4月11日、公明党の山口那津男代表は党首討論で、社会保障と税の一体改革などをめぐって、野田佳彦首相と論戦を交わしました。山口代表は、民主党が主張する年金抜本改革関連法案が先送りされていることなどから、一体改革は「説得力がなく、社会保障が置き去りの増税先行法案」と批判。さらに、反対論がくすぶる民主党内をまとめ切れない首相のリーダーシップを問いただしました。
 討論の冒頭、山口代表は、消費税増税法案が先月30日に提出されたものの、「いまだに与党側から、どう審議するのか、全く相談がない。審議方針を早く政府・与党で決断して示してもらいたい」と要請。公明党は“増税先行法案”の問題点を国会審議で堂々と議論していく考えを示すとともに、同法案について「首相が早期成立を言うならば、4月中に審議入りさせるというリーダーシップを示すべきだ」と強調しました。
 さらに、民主党内で反対論がくすぶる中で、首相が今国会成立に「政治生命を懸ける」と発言していることを踏まえ、「否決されるか、採決できずに会期末を迎えることになれば、しかるべき決断をする覚悟があるのか」と質しました。
 これに対して首相は「政治家としての集大成の思いを込めて表現した。そういう覚悟であることは理解してもらいたい」と述べました。
 また、山口代表は、政府が「社会保障と税の一体改革」と言っても、社会保障の全体像が示されず、民主党の主張する年金抜本改革の法案提出が先送りされていることなどから、「説得力がない」と厳しく批判。その上で、「(年金)抜本改革の具体案を示すのか、取り下げるのか。後期高齢者医療制度を廃止して見直すと言うが、いまだに提案の見通しが立たないのをどうするのか」と迫りました。
 これに対し、首相は「全て一緒の法案提出ではないが、基本的には一体的に議論できる環境は整えることができる」と強弁しました。

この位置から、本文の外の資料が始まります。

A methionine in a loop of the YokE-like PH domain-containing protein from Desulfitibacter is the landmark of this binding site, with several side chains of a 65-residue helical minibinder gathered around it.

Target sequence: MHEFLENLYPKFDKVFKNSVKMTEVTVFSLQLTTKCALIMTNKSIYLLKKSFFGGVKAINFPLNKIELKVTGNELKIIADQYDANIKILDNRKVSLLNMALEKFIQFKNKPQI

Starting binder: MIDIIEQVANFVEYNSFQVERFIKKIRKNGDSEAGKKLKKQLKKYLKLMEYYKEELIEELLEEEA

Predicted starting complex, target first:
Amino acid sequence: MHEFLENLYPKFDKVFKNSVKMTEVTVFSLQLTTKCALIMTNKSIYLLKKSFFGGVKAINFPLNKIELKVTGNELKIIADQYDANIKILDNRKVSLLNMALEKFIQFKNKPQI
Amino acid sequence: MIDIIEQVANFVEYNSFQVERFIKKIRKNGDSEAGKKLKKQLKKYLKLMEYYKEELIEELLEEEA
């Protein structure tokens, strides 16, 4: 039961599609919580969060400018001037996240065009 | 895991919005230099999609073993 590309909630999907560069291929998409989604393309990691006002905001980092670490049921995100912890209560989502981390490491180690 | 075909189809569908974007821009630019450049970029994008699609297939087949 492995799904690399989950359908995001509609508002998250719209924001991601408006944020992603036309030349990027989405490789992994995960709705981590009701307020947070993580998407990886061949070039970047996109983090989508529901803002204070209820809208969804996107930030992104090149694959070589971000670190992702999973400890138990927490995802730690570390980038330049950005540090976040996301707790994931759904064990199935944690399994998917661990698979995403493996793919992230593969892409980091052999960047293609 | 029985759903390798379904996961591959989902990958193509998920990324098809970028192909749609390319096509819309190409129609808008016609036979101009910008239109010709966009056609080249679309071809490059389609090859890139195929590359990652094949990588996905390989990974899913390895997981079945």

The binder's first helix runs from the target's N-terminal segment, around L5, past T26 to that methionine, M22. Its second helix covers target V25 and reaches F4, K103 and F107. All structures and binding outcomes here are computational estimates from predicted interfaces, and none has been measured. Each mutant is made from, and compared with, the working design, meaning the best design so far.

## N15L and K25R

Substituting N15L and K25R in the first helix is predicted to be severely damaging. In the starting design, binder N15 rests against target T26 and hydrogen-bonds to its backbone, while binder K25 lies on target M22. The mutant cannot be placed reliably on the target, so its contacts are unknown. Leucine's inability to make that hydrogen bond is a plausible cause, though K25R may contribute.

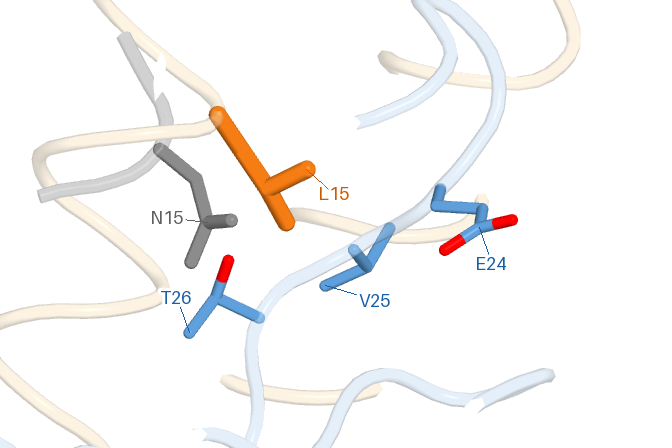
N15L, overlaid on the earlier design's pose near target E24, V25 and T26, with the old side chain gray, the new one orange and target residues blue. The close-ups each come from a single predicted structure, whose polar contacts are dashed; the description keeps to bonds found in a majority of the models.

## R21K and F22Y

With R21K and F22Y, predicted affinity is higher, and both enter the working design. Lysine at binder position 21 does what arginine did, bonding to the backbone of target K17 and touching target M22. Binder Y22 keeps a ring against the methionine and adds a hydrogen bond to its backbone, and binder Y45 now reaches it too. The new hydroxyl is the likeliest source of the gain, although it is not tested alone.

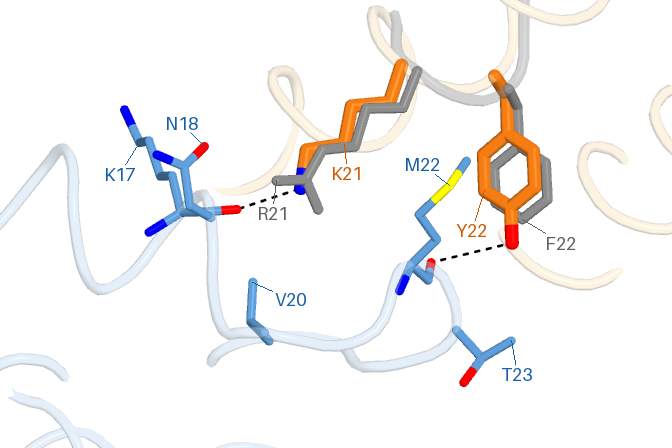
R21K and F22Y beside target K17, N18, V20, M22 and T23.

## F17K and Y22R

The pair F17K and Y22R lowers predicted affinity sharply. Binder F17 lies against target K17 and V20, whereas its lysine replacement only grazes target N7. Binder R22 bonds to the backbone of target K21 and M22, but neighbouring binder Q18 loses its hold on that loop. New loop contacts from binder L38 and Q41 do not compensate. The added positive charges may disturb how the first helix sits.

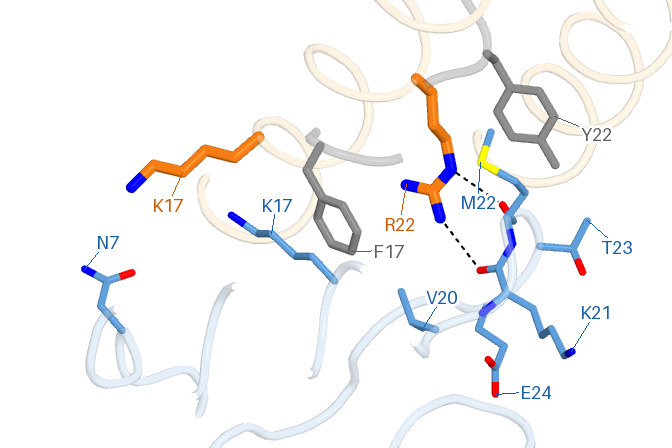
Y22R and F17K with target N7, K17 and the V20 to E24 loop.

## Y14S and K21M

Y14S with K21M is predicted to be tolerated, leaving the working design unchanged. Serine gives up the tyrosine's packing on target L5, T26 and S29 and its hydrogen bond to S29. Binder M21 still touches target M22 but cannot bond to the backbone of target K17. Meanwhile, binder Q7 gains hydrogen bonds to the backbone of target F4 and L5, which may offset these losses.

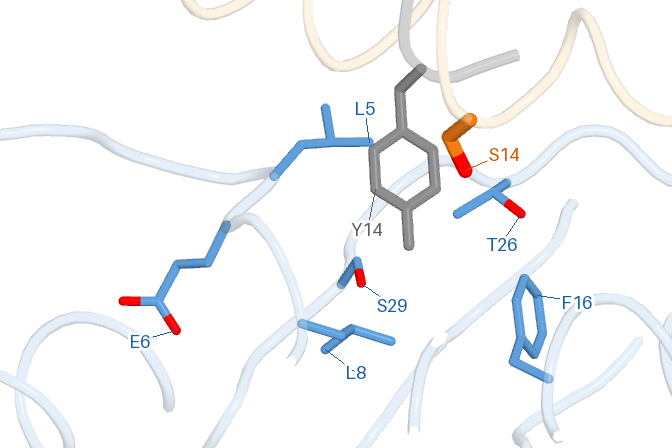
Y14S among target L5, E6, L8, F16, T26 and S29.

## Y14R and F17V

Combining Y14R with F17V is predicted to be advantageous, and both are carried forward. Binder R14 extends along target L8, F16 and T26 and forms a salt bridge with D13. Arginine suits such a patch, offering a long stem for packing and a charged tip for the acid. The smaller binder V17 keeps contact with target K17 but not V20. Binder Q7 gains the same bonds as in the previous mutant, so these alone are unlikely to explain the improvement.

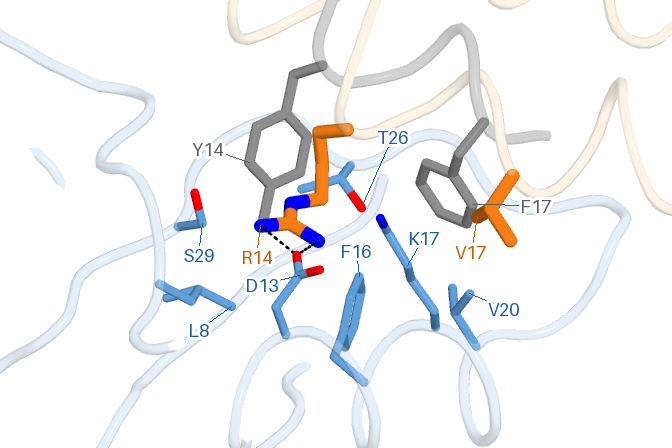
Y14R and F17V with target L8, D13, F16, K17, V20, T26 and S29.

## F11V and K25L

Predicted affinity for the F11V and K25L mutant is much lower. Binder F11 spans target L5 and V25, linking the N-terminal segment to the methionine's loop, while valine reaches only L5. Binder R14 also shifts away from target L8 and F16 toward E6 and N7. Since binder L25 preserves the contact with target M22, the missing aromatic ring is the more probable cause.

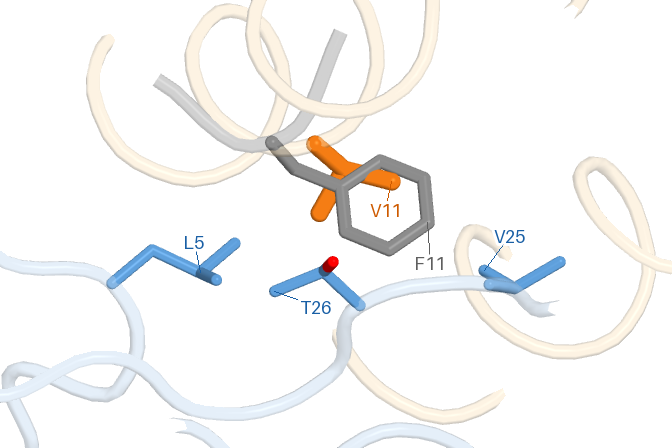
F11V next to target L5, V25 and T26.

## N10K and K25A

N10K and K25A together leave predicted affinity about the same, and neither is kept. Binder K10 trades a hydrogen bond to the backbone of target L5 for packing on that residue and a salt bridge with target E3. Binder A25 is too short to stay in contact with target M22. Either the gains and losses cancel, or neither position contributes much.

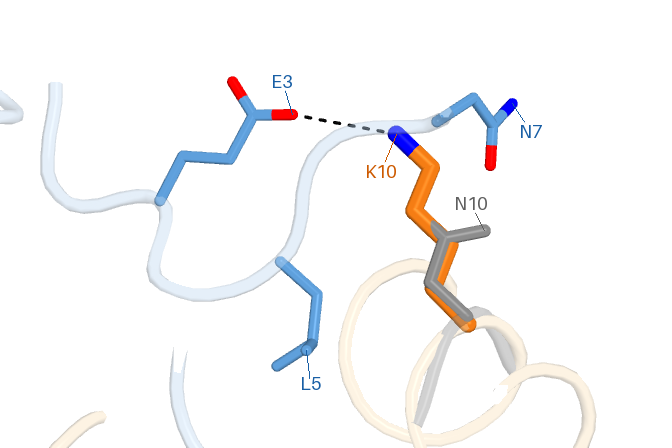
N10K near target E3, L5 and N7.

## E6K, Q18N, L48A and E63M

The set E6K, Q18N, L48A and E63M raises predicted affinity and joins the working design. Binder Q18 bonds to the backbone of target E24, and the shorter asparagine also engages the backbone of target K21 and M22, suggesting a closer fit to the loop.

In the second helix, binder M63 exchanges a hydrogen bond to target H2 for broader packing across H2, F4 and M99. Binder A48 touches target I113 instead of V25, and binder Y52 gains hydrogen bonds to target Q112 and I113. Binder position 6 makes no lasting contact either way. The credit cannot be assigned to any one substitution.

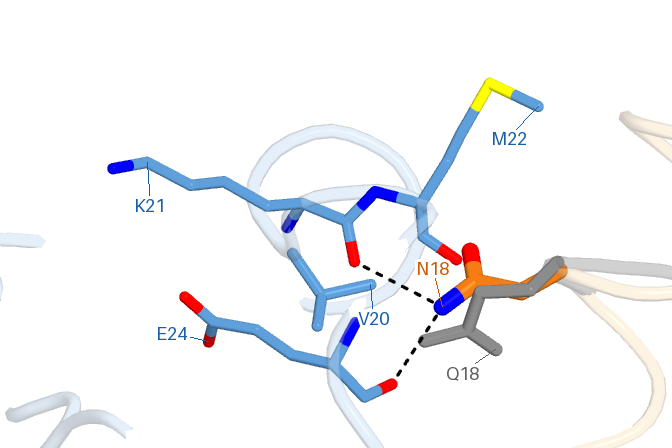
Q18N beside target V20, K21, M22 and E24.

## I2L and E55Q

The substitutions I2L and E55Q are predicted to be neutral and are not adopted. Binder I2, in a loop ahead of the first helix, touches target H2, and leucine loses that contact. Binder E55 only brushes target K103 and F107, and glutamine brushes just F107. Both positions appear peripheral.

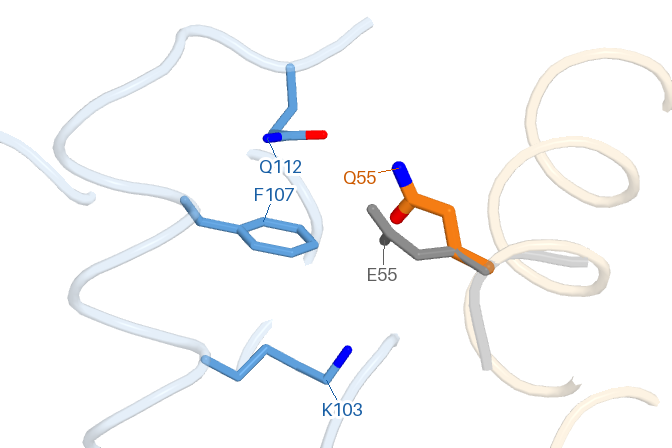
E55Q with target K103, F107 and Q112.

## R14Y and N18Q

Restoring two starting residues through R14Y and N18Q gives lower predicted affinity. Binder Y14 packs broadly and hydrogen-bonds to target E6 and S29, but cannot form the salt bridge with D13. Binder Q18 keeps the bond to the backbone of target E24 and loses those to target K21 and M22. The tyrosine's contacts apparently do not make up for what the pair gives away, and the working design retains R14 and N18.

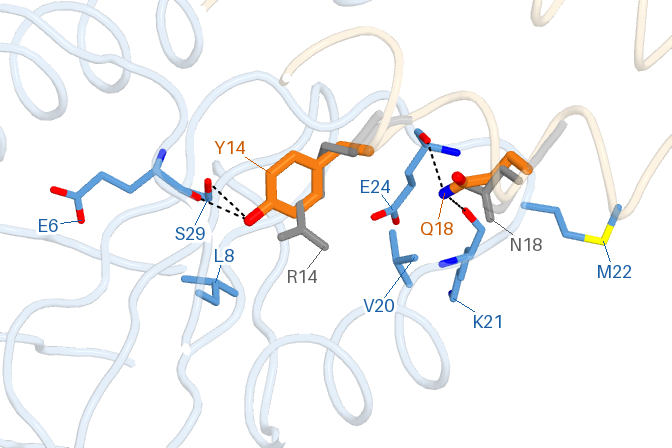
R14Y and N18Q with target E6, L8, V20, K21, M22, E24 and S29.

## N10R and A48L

 所得の低い人ほど負担が重くなる消費税の逆進性の対策に関しては、山口代表が「具体的な案が示されず、増税の数字や時期だけが突出している」と指摘すると、首相は「複数税率は考えずに、給付つき税額控除にしたい」と述べました。
 その一方で首相は、「社会保障を支える財源を公明党はどう考えているか」と逆質問。山口代表は「行政改革も、(税の)自然増収を図る経済対策も必要だ。消費税も含む税制全体の抜本改革をやるという方針は、すでに明らかにしている」と述べ、「消費税だけを上げろとは一度も言ったことがないし、消費税を否定もしていない」と明確に答えました。
 最後に、山口代表はガソリン価格高騰で運送業界や被災者の生活に影響が及んでいることを挙げ、「全国から悲鳴が上がりつつある。政府は早急に(対策に)取り組むべきだ」と強調。首相は「早急に取り組みたい」と応じました。